Our pasts conspired against us. . . . The first night we spent together . . . The taste of coffee on your lips and the whisper of your voice . . . poem by Rilke . . . “Be ahead of all parting, as though it were already behind you like the winter that has just gone by. For among these winters there is one so endlessly winter, that only by wintering through it all will your heart survive.”
With my love, your Lillushka
Even though Ilya slept with it rolled up in his hand, Lilly’s letter was eventually stolen and used either to wrap tobacco or to light kindling. Ilya did, however, manage to keep a single frame from the film The Queen of Sorrow. It was all that existed of their work together. Somehow he managed to smuggle that single square inch of film around with him until he reached Treblinka in 1940. One of the few men who survived remembered the way he used to look at it for hours.
“Who is she?” they’d ask.
“Hold it up to the light,” he’d reply, “and you’ll see.”
The Final Frame
At seven in the evening all the lights in Berlin went out, every streetsign, every advertising illumination, every traffic light and crossing beacon.They said it was an air-raid drill, a practice blackout. Everyone closed the curtains tight. Some people lit candles and played Puccini. Mussolini was coming on a state visit that very evening.
At nine the citizens were invited by loudspeaker to step outside, and to their delight they found another world.The streets were lit by giant lighting rigs on the backs of lorries. Four rows of painted white columns had been placed along the Unter den Linden, each supporting a massive plaster golden eagle. Banners had been hung over building façades, huge flagpoles erected, pedestals installed, and rows and rows of giant searchlights aimed upward into the night sky.
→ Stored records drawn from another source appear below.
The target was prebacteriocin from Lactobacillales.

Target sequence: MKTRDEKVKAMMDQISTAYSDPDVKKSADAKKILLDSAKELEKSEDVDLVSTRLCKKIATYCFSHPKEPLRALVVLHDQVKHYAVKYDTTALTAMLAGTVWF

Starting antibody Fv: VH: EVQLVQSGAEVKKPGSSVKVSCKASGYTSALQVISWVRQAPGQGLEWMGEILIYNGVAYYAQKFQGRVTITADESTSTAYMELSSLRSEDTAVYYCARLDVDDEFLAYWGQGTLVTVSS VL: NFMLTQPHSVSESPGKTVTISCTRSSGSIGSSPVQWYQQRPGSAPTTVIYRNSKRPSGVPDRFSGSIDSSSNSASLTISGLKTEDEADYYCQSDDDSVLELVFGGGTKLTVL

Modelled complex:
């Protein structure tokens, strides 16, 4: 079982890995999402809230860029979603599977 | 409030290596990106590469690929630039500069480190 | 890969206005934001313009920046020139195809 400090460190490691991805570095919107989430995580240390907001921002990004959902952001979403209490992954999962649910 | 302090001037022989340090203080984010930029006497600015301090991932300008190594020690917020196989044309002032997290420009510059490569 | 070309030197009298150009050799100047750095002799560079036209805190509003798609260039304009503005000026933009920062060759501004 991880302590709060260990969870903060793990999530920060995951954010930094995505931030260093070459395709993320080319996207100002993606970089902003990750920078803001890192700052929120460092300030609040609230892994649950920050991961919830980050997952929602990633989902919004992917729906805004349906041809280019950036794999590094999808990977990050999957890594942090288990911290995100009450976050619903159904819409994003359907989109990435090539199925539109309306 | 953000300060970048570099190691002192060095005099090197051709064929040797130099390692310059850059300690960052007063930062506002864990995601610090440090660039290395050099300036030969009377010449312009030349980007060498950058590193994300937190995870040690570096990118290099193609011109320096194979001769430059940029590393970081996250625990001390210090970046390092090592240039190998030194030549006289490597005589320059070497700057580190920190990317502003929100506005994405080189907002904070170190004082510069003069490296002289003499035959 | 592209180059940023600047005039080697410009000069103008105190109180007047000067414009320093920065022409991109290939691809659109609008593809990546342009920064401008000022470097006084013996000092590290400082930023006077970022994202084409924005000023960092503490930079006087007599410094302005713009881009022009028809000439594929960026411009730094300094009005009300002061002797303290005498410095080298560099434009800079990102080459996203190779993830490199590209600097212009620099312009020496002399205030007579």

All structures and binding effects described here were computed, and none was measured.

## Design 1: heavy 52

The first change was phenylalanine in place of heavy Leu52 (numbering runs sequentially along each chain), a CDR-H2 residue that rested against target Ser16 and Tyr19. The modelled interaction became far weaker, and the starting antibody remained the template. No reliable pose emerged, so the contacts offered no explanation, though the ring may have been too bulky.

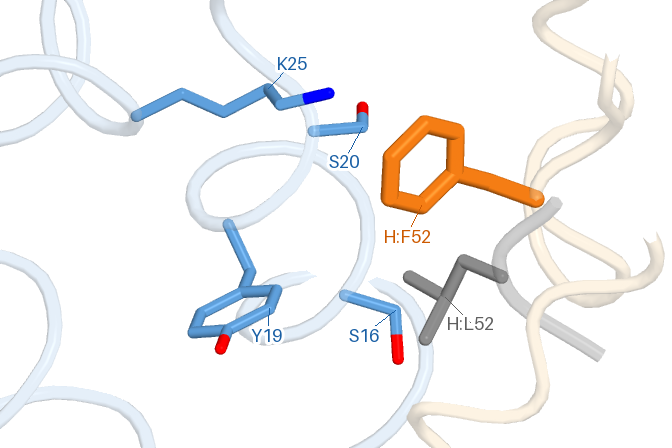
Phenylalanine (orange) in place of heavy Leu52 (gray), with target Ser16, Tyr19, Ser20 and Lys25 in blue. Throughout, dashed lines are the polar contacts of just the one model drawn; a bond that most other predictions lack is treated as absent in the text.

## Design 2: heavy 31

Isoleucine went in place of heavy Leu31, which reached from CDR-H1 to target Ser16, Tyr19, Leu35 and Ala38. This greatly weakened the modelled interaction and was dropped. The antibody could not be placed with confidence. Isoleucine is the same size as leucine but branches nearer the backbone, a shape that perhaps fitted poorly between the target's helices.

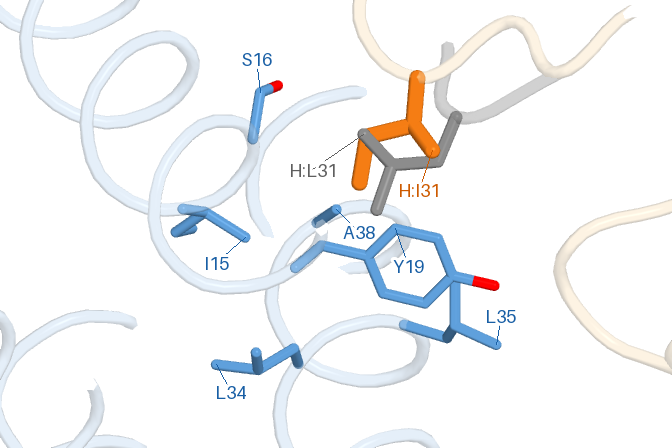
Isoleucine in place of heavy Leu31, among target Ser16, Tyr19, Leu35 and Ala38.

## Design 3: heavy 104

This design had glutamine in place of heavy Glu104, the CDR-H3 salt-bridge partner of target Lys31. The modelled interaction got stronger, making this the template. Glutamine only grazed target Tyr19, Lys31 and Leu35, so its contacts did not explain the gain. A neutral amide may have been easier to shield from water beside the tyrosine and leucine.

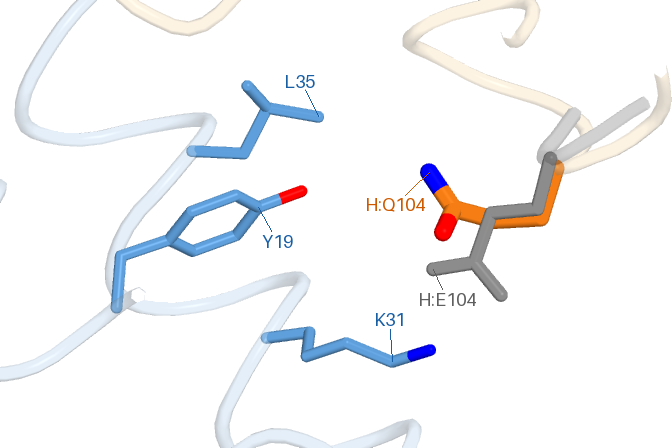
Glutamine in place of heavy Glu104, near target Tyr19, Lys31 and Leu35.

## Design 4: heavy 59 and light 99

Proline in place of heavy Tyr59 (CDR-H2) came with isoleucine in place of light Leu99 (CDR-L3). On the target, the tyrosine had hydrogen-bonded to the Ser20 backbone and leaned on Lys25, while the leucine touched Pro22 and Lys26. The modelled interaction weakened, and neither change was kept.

And then the rumble of a cavalcade could be heard approaching.
Lit by a single spotlight, Mussolini and Hitler in an open-topped car motored slowly through the Brandenburg Gate. Behind them thousands and thousands of soldiers marched in lines that stretched forever.They all carried burning torches or banners or both. The spectators’ cheeks flushed, their hands burned from the clapping, their voices grew hoarse, but they didn’t care. No, that night was magical, electrifying, epic. Who could not believe at that moment in the heroic vision of our Führer? In one voice, they sang to the Swastika, a song of blood and destruction and tears. And when the final chorus faded and the last of the soldiers had passed, they heard it loud and clear—the unmistakable ticker of the camera.